Market Swings Are Becoming New Standard
Comment of the Day

September 13 2011

Commentary by David Fuller

Market Swings Are Becoming New Standard

This is an interesting and topical article from The New York Times. Here is a section:
Since the start of this century, The Times found, price fluctuations of 4 percent or more during intraday sessions have occurred nearly six times more than they did on average in the four decades leading up to 2000. The price swings today may feel even more notable because the 1990s represented a relatively calm time for trading. In contrast, price fluctuations of 1 percent and more during intraday trading were more common in the 1970s and 1980s.

As for closing prices, the more-frequent jumps could also be clearly spotted. Thirty percent of trading days since the start of 2010 were up or down more than 1 percent at the time of the closing bell. That's far more than the 20 percent of such jumps in the 1990s. The trend toward greater volatility is more pronounced in larger price moves.

Regulators at the Securities and Exchange Commission have been looking at changes in the markets and automated trading strategies in connection with volatility. The market is no longer based on one single exchange but is fractured across four big exchanges and several smaller forums. High-frequency traders, using powerful computers to trade at exceptionally high speeds, now account for up to 60 percent of daily turnover.
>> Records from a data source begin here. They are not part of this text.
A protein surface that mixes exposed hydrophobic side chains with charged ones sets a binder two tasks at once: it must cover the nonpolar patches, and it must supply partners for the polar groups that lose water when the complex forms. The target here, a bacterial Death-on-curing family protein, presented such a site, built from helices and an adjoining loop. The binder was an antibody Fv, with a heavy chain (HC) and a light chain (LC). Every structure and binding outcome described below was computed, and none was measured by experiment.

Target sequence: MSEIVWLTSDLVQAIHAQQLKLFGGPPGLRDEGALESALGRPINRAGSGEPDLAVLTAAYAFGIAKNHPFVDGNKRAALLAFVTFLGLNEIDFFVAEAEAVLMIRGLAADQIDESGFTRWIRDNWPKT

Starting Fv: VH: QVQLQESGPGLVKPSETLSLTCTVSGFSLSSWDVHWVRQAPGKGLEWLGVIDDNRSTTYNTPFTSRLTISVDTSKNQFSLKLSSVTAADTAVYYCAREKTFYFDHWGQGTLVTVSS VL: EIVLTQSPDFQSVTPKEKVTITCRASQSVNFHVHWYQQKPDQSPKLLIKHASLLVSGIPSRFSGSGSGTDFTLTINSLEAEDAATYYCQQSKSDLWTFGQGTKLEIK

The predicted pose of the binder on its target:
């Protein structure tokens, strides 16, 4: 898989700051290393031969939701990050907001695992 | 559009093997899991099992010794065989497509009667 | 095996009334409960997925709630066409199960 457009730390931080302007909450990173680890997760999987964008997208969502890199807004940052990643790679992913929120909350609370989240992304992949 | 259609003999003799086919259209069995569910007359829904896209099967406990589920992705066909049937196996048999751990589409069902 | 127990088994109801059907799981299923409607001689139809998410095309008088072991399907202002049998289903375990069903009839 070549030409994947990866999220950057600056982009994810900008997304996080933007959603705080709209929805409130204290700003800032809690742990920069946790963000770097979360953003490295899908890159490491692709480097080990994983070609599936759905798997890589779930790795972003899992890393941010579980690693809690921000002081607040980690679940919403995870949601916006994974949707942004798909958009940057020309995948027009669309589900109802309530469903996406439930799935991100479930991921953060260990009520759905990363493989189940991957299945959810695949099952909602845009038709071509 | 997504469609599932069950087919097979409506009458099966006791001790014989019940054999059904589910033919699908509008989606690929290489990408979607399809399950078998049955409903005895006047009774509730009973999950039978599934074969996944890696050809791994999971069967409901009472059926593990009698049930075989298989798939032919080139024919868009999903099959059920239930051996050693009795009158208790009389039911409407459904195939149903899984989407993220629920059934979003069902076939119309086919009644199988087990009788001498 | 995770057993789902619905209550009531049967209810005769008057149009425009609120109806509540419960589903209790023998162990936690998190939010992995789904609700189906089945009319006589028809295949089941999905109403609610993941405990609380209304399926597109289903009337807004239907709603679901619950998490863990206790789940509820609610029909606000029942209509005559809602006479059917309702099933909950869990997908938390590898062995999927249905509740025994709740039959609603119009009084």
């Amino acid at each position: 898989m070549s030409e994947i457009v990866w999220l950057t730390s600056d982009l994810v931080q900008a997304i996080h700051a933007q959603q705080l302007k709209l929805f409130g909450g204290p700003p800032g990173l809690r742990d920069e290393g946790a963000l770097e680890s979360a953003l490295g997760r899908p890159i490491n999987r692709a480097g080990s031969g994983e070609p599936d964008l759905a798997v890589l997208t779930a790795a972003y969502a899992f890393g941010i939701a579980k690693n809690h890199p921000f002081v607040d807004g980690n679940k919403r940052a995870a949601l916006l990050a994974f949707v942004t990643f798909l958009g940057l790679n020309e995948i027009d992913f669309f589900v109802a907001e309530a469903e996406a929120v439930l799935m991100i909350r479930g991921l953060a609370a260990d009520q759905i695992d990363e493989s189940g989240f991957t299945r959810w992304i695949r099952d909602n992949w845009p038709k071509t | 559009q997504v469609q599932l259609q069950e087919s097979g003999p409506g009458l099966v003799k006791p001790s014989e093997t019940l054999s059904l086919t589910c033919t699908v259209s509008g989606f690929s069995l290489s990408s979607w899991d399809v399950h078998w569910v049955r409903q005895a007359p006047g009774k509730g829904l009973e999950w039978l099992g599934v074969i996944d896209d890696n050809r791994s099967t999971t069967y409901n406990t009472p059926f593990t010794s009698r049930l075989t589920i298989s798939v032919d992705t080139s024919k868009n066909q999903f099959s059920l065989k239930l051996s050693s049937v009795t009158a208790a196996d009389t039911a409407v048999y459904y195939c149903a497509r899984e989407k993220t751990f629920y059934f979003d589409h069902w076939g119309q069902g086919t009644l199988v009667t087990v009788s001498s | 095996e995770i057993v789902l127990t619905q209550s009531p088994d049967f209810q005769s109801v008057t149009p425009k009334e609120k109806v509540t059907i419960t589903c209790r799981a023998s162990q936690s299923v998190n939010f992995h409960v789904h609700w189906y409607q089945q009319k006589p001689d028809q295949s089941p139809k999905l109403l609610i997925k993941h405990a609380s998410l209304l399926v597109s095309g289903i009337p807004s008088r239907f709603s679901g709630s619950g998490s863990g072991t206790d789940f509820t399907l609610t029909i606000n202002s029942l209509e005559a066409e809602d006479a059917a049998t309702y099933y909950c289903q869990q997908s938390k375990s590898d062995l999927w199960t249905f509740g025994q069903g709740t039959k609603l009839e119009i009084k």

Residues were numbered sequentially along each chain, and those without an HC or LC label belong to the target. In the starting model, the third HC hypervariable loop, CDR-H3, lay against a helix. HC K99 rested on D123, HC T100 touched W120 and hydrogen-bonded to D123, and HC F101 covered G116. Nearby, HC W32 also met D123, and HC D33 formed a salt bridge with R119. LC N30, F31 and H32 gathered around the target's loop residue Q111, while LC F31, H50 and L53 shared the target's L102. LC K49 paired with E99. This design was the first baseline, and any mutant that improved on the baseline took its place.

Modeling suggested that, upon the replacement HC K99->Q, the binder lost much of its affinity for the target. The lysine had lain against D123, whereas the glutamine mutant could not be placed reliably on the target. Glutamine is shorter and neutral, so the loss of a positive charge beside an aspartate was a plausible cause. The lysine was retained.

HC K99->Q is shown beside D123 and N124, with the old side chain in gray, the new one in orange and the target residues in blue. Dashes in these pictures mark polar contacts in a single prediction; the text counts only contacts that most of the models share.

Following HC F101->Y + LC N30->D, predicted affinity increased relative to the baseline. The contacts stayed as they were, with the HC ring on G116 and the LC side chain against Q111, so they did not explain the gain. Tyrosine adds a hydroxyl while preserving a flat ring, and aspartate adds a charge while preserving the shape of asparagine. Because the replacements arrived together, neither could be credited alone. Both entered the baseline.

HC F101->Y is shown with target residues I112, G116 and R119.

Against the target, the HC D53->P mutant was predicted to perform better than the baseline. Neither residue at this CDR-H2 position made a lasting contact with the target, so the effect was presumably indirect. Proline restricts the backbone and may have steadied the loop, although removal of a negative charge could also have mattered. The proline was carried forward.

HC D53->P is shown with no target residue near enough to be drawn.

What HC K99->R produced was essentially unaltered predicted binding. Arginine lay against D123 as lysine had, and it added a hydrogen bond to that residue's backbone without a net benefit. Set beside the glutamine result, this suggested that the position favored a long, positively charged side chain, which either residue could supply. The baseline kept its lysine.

And in the last decade, exchange-traded funds have become a large factor in trading, after hundreds of billions of dollars were poured into them. Those funds - like mutual funds, but traded daily - tie their values to indexes or bundles of stocks rather than individual companies.

But even as financial problems simmer in America and abroad, officials have yet to pinpoint exactly why stocks seem to move more quickly and to greater extremes.

Some financial historians question whether the markets are in a "new normal" of permanently heightened volatility.

"The last few years have been the most volatile for all of recorded history," said Andrew Lo, professor of finance at the M.I.T. Sloan School of Management. For evidence, he says that 10 of the biggest 20 daily upswings and 11 of the largest 20 daily drops since the beginning of 1980 to the end of last month have occurred in just the last three years.

David Fuller's view Some quoted in this article attribute the increased volatility to uncertainty. Well, there has always been uncertainty, leading to disagreement, causing some stocks and other instruments to move higher while others moved lower. The big difference this time is that they move in the same direction, witrh few exceptions, until the daily trend suddenly reverses.